擦眼淚一只手就夠了,另外一只手在幫他解腰帶,也用異能輔助。
漂亮的小喪尸嬌嬌氣氣哭得稀里嘩啦,身體像是水做的似的,哭起來難以哄好。
章逸鳴連呼吸喘氣都不敢大聲,語氣是從來沒有的輕。
“別哭了,不疼的不疼的,沒有要怎么樣你,只是幫你好好穿衣服”
他正說著,復雜的腰帶終于解開了,白夏的衣服因為沒有腰帶的支撐突然滑落,章逸鳴還沒有來得及撈住衣服,房門突然“嘭”地一聲被沖得粉碎。
沈旭氣沖沖在站在門口,一副要毀滅世界的可怕樣子
“你、在、做、什、么混蛋”
急急忙忙趕回來,心驚膽戰,宛如被刀懸在頭頂,連呼吸都不順暢。
沈旭擔心得要命,恨不得立刻飛到白夏的身邊。
屋子里的藤蔓和他有一絲聯系,死活是沒有感覺到有活物進去,但是就是被入侵了。
也不是喪尸。
他努力活動藤蔓,竟感覺自己的藤蔓被一股力量壓制住了。
一定有強大的異能者闖入,離他很遠的藤蔓無法調動全部力量,宛如模式化一般的,無法對抗更高級的東西。

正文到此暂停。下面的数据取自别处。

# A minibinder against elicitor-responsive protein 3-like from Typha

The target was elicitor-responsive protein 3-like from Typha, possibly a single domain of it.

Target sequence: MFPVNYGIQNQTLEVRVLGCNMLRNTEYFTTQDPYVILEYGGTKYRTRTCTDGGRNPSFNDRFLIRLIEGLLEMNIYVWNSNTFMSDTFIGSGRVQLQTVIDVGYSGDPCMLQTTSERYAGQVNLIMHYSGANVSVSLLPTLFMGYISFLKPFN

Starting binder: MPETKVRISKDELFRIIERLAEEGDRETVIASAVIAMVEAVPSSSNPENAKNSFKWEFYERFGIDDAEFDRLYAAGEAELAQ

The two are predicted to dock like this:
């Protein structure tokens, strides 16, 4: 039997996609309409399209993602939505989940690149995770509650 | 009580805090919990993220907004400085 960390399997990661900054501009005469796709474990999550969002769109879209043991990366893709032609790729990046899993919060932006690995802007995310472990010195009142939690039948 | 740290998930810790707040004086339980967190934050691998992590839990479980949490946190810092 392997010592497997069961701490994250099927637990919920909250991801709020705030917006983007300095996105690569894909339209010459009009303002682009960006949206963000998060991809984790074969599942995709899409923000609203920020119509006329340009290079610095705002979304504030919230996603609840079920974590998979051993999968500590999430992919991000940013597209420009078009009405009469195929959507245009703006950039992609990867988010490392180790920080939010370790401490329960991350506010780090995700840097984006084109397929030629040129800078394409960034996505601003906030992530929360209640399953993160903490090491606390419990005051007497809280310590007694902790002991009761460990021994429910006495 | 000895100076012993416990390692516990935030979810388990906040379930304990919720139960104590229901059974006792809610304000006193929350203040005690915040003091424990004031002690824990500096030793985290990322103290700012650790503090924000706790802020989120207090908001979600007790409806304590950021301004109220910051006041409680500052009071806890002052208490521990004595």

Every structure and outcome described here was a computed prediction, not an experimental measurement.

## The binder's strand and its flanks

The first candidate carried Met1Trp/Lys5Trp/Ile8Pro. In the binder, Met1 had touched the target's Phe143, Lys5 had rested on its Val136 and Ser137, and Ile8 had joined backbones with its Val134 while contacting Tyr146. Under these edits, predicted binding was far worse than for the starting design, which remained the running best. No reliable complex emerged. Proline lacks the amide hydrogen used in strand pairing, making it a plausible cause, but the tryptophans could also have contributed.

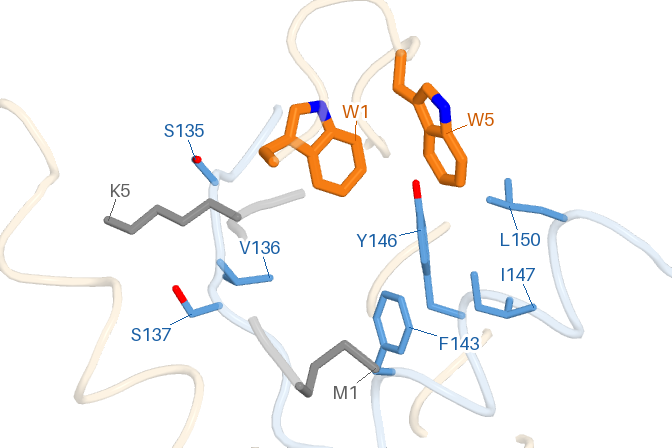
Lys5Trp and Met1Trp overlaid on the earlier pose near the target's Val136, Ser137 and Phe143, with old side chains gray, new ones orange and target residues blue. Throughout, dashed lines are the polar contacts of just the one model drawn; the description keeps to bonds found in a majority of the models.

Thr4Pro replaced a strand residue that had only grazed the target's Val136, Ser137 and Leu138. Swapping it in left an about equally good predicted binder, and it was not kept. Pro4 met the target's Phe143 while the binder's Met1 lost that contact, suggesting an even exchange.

沈旭匆忙趕回來的時候,沖開門的一瞬間感覺到白夏沒有事。
懸著的心終于放了下來,但是眼前出現了讓他怒氣飚升的一幕
這一瞬間沈旭心中殺意鋪天蓋地。
他看見白夏被一個高大的男人抵在墻角,那男人渾身上下充滿了危險的力量,古銅色的膚色和白夏潔白美麗形成鮮明的對比。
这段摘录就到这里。